= Olympus AZ-4 zoom =

35mm SLR camera with fixed lens

The Olympus AZ-4 Zoom is a 35mm fixed-lens SLR camera introduced in 1989.

==Overview==
The camera is almost identical to the Ricoh Mirai, except it does not have a remote control socket and uses different batteries. It was one of the earliest examples of a superzoom lens, with an ability to zoom from 35 to 135mm. The zoom lens moves slowly compared to modern 35mm cameras, and the autofocus is slower and less reliable. However, the images it can achieve are of a very high standard particularly in terms of sharpness.

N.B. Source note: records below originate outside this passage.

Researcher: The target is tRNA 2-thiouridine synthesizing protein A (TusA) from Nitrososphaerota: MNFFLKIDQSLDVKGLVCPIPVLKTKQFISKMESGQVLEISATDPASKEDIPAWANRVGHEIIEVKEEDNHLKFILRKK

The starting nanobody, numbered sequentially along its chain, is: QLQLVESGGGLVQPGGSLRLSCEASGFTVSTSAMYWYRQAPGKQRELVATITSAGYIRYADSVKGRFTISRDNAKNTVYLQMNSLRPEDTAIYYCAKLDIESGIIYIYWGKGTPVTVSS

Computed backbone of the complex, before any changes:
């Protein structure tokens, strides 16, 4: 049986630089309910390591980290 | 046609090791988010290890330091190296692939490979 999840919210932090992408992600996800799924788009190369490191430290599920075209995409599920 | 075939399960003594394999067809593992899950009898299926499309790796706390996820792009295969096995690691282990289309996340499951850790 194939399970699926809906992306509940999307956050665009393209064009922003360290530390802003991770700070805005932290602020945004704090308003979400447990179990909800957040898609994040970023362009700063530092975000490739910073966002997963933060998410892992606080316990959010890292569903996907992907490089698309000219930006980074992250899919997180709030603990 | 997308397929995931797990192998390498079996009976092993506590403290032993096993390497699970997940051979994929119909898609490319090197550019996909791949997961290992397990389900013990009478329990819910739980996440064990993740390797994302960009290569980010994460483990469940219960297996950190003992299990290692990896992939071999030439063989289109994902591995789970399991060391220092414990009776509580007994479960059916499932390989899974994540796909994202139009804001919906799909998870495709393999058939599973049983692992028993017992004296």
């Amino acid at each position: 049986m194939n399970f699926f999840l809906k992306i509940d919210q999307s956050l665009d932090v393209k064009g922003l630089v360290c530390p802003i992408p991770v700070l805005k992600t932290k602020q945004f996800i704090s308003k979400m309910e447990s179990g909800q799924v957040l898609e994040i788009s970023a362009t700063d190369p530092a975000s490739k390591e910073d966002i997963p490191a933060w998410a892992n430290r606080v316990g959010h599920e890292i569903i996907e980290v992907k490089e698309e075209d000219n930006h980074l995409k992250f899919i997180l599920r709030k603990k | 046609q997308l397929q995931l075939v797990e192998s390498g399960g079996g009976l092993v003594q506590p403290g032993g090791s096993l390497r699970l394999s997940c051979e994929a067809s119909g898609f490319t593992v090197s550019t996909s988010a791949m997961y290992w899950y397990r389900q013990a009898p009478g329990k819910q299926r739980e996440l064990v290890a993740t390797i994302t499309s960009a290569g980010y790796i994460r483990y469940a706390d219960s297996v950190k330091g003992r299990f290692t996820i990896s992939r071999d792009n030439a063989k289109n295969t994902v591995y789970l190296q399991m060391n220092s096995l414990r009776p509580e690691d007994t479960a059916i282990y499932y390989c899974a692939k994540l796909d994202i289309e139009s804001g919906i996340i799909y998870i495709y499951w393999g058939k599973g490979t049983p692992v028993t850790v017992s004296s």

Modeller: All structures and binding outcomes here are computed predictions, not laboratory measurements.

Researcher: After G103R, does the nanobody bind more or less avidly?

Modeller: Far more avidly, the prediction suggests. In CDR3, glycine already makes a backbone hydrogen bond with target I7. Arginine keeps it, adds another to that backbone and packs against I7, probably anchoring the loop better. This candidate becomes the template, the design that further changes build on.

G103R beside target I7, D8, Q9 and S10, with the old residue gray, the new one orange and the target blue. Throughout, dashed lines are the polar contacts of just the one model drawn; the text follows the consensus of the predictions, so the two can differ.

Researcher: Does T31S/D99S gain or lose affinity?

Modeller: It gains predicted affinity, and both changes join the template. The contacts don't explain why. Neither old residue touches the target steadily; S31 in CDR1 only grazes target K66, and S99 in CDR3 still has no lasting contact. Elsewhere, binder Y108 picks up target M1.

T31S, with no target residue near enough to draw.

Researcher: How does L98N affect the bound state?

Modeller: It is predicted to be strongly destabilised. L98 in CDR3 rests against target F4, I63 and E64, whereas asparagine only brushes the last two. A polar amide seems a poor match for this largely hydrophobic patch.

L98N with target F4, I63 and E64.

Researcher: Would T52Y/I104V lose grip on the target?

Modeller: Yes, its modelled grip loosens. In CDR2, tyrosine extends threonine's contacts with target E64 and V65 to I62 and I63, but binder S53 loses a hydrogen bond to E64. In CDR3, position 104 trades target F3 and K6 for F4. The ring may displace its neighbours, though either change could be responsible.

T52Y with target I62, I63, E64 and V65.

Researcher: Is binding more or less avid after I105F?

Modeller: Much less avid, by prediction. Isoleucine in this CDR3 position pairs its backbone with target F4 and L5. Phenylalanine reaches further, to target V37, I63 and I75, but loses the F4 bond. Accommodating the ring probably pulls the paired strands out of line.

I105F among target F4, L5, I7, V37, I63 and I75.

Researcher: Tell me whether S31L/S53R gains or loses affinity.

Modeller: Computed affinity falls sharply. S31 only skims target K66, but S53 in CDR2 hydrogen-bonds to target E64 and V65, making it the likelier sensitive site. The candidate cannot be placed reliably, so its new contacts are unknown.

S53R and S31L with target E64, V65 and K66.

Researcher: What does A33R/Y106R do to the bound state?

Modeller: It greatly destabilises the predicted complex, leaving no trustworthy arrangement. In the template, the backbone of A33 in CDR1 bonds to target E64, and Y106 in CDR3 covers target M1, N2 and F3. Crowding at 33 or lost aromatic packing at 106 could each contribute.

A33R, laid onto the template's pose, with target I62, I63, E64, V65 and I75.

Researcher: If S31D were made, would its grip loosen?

It has the following features usually only found on SLR cameras:

- Real image viewfinder
- Manual focusing mode
- Exposure adjustment
- Shutter speed adjustment
- Hotshoe for external flash

It has the following features usually only found on compact cameras:

- Autofocus
- Built in pop up flash
- Self timer (Timer to take photo 10 seconds after shutter is pressed)
- Fill-in flash

It also has the following features
- LCD
- Beeps when autofocus locks
- Tripod socket

Some models use 2 123 size lithium batteries. The version marketed by Ricoh can accept a large lithium battery or four AAA size batteries. There is also a Quartz date model, and the back on a regular model can be removed and replaced with a data back.

== Trivia ==
The camera appeared in the 1989 Batman film.